郝仁看了看那珠钗说道:“摔了就摔了,再买就是了!”
郝氏叹口气,“我就是觉着不吉利,这珠钗是给慕容府做聘礼的,谁知道被我摔了!”
郝仁上前劝道:“娘,你别胡思乱想,不过是个意外,这有什么不吉利的?下次让冷萍陪着您去!”

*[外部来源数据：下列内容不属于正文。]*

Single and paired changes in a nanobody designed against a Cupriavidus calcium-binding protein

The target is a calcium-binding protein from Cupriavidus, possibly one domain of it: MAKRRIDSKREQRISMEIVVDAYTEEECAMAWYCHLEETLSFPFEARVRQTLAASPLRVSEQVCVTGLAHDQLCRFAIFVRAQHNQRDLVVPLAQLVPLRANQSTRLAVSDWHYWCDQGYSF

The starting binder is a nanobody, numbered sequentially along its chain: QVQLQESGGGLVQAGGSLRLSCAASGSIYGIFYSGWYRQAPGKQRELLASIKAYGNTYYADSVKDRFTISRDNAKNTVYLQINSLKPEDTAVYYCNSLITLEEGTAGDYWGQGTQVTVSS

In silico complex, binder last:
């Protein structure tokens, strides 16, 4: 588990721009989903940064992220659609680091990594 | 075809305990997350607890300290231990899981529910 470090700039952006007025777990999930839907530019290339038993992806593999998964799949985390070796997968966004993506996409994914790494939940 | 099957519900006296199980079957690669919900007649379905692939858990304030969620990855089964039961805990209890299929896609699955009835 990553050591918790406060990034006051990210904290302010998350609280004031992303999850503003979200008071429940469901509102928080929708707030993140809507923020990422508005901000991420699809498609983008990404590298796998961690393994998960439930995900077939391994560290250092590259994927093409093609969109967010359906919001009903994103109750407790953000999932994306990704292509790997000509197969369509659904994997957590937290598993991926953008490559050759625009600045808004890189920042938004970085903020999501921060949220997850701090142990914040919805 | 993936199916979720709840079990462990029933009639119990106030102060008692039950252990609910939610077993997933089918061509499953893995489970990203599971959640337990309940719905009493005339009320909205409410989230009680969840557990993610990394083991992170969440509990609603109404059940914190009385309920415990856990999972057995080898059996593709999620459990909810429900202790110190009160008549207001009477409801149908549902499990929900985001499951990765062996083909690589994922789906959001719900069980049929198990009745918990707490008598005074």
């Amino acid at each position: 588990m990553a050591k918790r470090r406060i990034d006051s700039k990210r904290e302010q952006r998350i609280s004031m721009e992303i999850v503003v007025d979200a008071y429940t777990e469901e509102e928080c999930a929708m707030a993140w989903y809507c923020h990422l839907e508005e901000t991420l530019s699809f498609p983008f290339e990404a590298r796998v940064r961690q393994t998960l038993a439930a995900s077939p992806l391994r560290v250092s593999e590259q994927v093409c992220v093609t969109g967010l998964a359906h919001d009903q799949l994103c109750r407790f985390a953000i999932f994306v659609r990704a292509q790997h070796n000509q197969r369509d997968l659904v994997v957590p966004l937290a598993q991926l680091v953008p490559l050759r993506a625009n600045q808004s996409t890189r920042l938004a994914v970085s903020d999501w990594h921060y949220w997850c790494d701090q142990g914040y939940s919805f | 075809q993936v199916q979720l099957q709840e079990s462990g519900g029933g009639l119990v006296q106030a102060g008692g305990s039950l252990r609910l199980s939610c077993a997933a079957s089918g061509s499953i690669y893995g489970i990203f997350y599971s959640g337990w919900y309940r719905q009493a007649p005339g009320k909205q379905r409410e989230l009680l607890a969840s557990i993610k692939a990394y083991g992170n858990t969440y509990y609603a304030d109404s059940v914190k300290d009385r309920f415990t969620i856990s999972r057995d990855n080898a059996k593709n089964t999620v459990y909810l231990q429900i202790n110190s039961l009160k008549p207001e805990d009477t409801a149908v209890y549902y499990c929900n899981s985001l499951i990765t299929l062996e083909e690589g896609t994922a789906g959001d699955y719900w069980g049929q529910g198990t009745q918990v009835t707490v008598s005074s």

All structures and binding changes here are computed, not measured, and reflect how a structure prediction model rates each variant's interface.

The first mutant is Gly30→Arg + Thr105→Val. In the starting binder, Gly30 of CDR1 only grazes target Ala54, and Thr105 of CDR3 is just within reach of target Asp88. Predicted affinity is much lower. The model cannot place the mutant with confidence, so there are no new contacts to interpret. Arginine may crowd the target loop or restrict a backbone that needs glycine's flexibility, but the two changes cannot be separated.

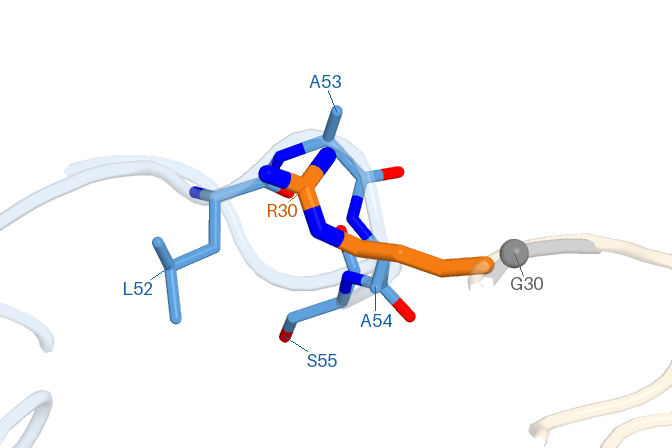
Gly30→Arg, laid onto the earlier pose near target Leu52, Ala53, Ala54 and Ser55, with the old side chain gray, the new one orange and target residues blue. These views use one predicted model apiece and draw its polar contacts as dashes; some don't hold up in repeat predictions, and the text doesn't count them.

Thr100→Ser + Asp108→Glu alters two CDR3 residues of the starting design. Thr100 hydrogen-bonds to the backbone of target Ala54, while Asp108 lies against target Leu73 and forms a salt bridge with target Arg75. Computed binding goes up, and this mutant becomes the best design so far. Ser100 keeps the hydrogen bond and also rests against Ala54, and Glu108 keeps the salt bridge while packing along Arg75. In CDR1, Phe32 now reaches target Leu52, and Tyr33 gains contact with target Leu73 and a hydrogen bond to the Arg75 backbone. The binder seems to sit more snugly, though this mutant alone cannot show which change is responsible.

“不用了,萍儿如今身子重,这点小事就不要麻烦她!”郝氏摇摇头,抚着脑袋道:“我有些累了,仁儿你先下去吧,我休息一下!”
郝仁看了郝氏一眼,点点头,退了出去。
冷萍挺着大肚子守在门外,见郝仁出来也就上前问道:“如何?娘有什么事情吗?”
“就说不小心摔了两根卖给郝蛋做聘礼的簪子,心里觉着不吉利,有些不舒服罢了!”郝仁说道。
“要不我去给娘把把脉?”冷萍说道。
“不用了,娘说累了,想要休息!”郝仁扶着她回了房间,安置她坐下,突然问道:“那阮夫人已经回到了里城,你可知道?”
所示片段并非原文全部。